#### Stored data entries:
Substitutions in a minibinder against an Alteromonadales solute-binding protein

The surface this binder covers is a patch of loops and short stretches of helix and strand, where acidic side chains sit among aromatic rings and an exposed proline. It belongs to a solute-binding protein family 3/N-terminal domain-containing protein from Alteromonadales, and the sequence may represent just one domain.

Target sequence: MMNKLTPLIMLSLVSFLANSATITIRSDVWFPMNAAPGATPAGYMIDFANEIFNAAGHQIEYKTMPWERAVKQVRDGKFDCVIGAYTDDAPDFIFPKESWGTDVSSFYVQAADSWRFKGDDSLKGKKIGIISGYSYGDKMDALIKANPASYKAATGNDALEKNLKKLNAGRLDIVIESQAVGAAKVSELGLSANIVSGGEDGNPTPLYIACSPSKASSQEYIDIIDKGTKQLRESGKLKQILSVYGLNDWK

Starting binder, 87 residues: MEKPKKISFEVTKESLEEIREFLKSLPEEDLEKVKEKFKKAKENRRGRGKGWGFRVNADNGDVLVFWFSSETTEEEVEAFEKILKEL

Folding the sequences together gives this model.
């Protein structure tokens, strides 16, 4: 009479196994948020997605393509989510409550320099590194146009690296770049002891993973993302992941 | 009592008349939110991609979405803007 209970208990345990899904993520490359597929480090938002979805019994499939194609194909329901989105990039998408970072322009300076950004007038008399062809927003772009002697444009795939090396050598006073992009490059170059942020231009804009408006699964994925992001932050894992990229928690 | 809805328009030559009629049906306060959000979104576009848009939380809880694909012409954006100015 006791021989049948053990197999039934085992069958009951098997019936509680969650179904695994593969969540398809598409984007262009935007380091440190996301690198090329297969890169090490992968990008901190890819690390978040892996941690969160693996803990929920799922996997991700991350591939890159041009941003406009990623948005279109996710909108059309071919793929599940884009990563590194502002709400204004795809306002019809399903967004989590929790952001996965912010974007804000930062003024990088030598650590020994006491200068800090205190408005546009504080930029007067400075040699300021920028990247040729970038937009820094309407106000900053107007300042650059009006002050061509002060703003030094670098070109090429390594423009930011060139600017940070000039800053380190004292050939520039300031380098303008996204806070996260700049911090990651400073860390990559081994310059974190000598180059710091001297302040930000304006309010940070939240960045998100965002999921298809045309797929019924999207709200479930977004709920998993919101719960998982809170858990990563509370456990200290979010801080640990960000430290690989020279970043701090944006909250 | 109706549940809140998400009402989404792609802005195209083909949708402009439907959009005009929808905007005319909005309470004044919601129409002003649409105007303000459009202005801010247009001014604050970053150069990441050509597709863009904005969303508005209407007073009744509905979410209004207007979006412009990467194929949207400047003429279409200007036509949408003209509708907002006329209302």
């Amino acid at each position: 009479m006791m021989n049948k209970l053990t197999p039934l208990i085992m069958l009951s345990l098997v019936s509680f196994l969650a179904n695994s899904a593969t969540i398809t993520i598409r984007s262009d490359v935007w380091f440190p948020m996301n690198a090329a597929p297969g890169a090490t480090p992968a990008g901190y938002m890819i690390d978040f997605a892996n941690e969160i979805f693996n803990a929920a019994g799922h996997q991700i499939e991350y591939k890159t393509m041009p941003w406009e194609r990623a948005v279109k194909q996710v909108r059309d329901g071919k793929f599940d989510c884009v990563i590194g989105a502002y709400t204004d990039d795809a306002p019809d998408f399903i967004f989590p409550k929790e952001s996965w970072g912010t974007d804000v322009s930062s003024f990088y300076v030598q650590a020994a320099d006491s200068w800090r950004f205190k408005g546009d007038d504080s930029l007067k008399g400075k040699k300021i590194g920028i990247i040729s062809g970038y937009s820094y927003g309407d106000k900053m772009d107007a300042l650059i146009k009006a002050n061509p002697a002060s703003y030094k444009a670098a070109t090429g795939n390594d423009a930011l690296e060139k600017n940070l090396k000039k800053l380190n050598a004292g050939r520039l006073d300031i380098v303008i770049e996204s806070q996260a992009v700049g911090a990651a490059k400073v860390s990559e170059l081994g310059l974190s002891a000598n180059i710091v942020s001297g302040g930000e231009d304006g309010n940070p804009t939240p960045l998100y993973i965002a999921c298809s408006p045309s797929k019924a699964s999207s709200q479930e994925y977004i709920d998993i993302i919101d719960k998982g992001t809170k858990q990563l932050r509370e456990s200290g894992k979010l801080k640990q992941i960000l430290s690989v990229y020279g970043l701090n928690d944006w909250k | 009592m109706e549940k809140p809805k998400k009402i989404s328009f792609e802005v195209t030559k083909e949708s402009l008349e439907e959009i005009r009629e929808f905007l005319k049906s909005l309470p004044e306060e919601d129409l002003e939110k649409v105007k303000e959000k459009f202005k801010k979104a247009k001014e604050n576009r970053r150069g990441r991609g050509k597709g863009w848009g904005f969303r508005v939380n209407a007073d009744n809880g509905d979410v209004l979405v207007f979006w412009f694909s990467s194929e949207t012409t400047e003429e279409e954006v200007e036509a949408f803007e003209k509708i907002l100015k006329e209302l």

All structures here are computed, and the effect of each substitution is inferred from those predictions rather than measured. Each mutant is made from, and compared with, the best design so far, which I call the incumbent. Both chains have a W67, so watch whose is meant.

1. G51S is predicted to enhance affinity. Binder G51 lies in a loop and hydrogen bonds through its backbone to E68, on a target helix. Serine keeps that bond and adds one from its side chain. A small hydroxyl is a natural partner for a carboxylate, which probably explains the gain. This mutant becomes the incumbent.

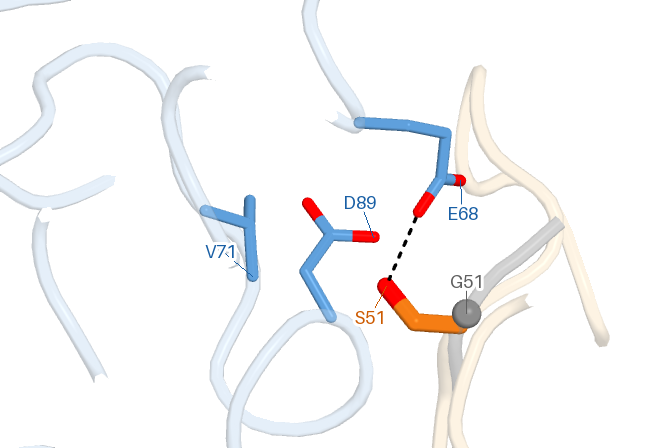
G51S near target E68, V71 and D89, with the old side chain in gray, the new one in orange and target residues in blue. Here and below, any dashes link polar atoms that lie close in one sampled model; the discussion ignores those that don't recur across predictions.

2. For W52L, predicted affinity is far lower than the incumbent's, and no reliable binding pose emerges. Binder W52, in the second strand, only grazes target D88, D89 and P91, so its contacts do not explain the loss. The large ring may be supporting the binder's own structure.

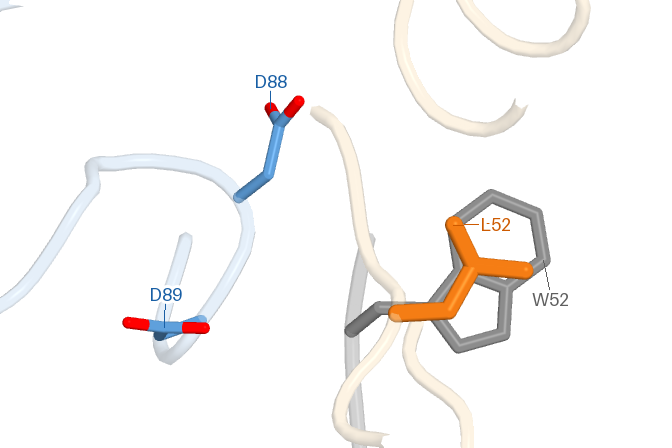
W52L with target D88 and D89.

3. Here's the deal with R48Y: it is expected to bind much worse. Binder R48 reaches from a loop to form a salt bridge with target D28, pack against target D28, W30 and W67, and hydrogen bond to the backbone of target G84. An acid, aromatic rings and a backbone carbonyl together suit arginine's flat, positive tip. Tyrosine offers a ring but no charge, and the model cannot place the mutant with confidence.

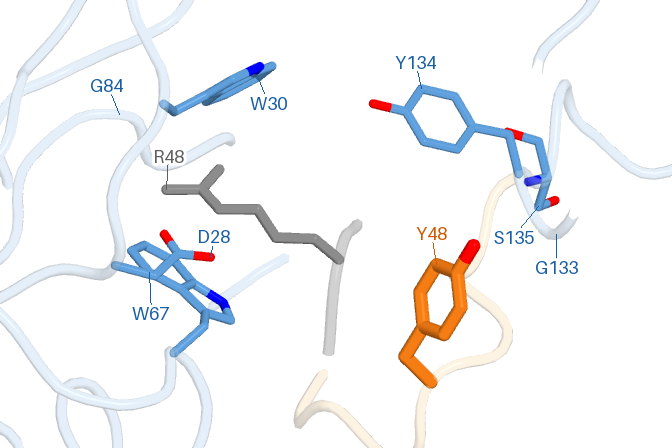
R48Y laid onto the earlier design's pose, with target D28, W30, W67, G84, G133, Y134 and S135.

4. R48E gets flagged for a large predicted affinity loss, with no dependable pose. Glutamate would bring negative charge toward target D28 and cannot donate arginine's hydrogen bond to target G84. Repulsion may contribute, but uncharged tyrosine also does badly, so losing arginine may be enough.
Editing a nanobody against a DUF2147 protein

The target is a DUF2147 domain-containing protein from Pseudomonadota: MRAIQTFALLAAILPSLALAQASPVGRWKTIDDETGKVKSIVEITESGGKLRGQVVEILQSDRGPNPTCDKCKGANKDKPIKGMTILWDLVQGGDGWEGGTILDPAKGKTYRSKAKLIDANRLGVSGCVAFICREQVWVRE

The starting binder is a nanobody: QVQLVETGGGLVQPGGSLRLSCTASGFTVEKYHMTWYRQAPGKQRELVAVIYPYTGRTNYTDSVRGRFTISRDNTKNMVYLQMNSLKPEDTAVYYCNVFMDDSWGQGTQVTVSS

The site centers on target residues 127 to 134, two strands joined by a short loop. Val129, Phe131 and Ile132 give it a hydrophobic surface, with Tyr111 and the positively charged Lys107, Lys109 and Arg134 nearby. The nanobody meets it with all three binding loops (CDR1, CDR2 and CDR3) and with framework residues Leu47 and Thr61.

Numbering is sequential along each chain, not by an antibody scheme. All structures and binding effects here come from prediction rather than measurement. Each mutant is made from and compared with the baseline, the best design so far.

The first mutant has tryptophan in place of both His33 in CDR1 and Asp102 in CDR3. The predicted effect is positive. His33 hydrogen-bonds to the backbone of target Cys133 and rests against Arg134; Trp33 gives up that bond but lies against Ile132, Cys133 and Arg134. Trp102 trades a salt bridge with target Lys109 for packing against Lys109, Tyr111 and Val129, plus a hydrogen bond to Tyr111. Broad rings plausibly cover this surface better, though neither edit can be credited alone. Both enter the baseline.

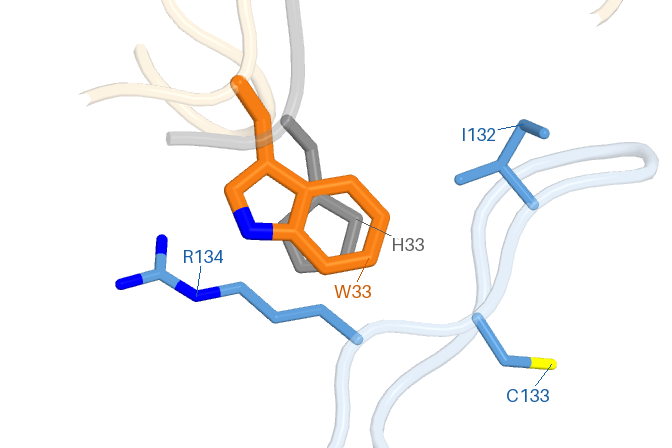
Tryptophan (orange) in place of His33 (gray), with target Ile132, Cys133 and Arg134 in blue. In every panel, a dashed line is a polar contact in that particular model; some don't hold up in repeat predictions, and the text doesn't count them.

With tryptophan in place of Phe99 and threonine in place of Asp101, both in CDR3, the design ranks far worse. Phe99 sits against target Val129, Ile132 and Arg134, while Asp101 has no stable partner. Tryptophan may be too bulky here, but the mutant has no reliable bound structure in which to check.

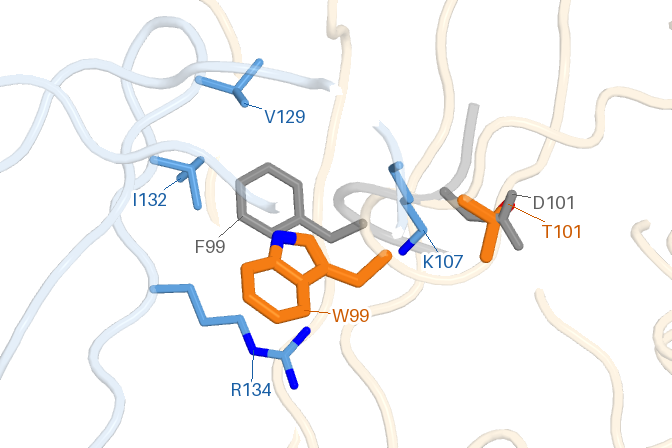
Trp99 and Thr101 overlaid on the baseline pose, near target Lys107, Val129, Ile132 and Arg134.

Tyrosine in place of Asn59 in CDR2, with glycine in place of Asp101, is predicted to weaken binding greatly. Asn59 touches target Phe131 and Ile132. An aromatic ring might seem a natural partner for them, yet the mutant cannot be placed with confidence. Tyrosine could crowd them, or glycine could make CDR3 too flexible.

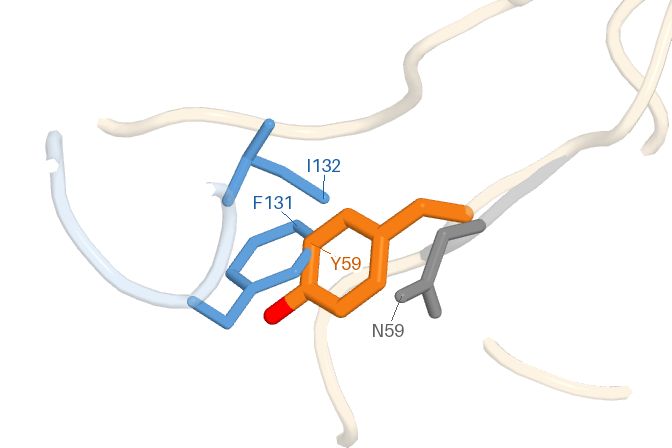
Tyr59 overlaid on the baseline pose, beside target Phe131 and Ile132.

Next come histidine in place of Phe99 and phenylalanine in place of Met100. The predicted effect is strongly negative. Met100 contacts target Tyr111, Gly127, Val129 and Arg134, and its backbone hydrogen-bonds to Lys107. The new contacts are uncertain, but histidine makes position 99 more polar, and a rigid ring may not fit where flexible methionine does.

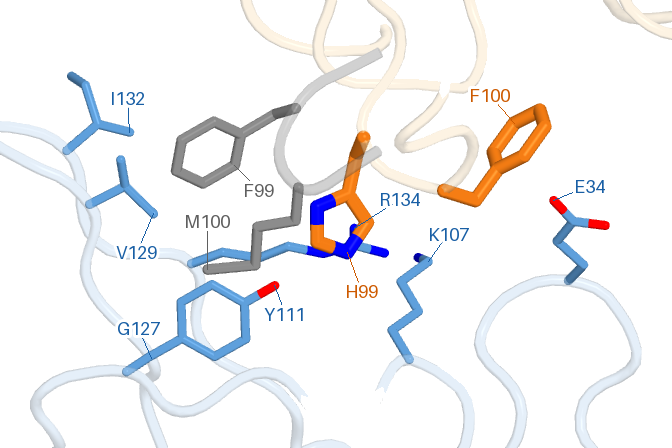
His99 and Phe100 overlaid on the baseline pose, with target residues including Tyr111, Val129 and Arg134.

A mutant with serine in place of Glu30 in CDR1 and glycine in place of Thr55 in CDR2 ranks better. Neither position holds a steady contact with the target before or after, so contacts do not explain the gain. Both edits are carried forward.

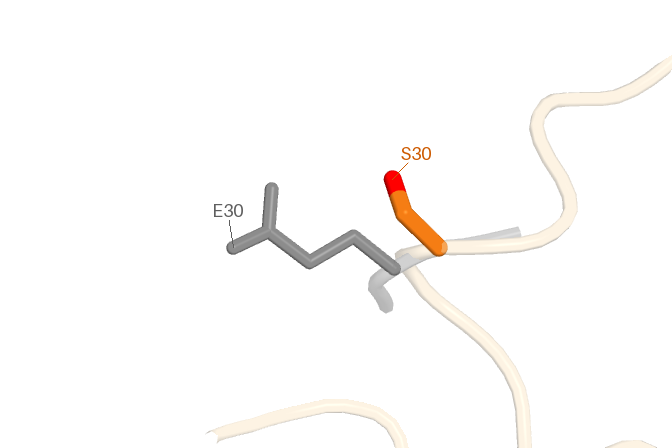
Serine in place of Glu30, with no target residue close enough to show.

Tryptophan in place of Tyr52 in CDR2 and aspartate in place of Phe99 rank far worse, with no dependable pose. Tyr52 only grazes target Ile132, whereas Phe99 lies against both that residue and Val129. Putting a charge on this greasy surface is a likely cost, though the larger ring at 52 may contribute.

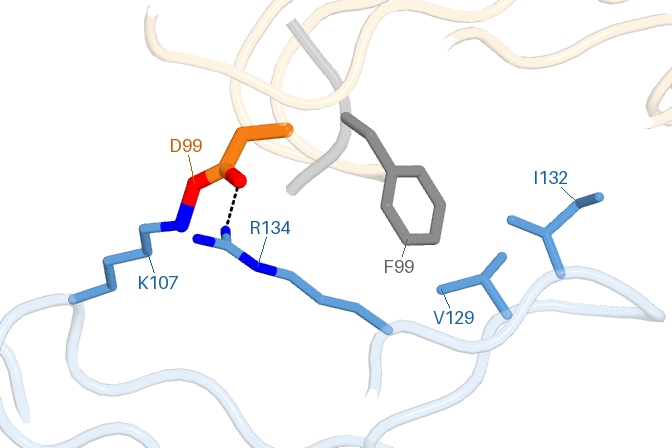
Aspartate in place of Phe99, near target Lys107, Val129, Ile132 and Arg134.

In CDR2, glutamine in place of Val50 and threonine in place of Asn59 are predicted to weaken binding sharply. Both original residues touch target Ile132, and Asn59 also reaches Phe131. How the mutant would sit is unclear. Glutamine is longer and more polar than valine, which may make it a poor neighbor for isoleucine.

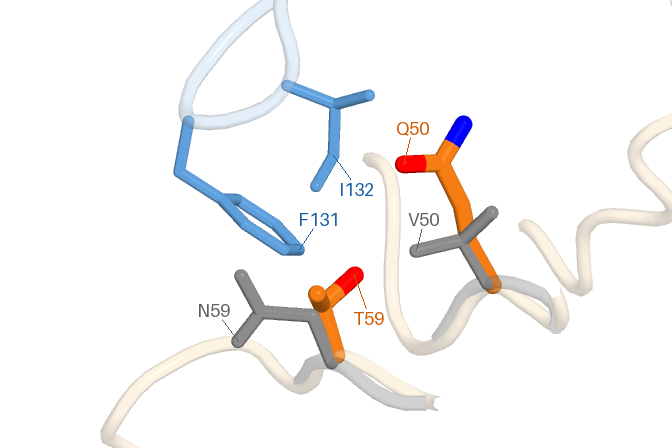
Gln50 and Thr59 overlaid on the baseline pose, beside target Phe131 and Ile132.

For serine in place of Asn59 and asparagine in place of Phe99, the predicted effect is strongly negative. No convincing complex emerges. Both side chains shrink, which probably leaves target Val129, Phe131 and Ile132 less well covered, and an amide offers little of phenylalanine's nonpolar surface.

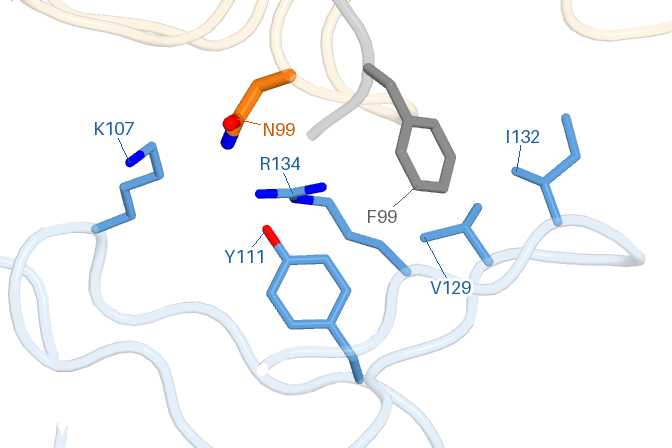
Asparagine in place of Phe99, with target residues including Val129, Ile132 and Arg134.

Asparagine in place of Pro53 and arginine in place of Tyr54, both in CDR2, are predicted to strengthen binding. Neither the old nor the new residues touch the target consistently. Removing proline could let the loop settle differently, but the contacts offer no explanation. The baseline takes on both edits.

#### AIM OF THE TASK:
Print the lines above from the one with "Aspartate in place of Phe99, near" through the one with "In CDR2, glutamine", both included, exactly as written and nothing more.

#### ANSWER FOR THIS EXERCISE:
Aspartate in place of Phe99, near target Lys107, Val129, Ile132 and Arg134.

In CDR2, glutamine in place of Val50 and threonine in place of Asn59 are predicted to weaken binding sharply. Both original residues touch target Ile132, and Asn59 also reaches Phe131. How the mutant would sit is unclear. Glutamine is longer and more polar than valine, which may make it a poor neighbor for isoleucine.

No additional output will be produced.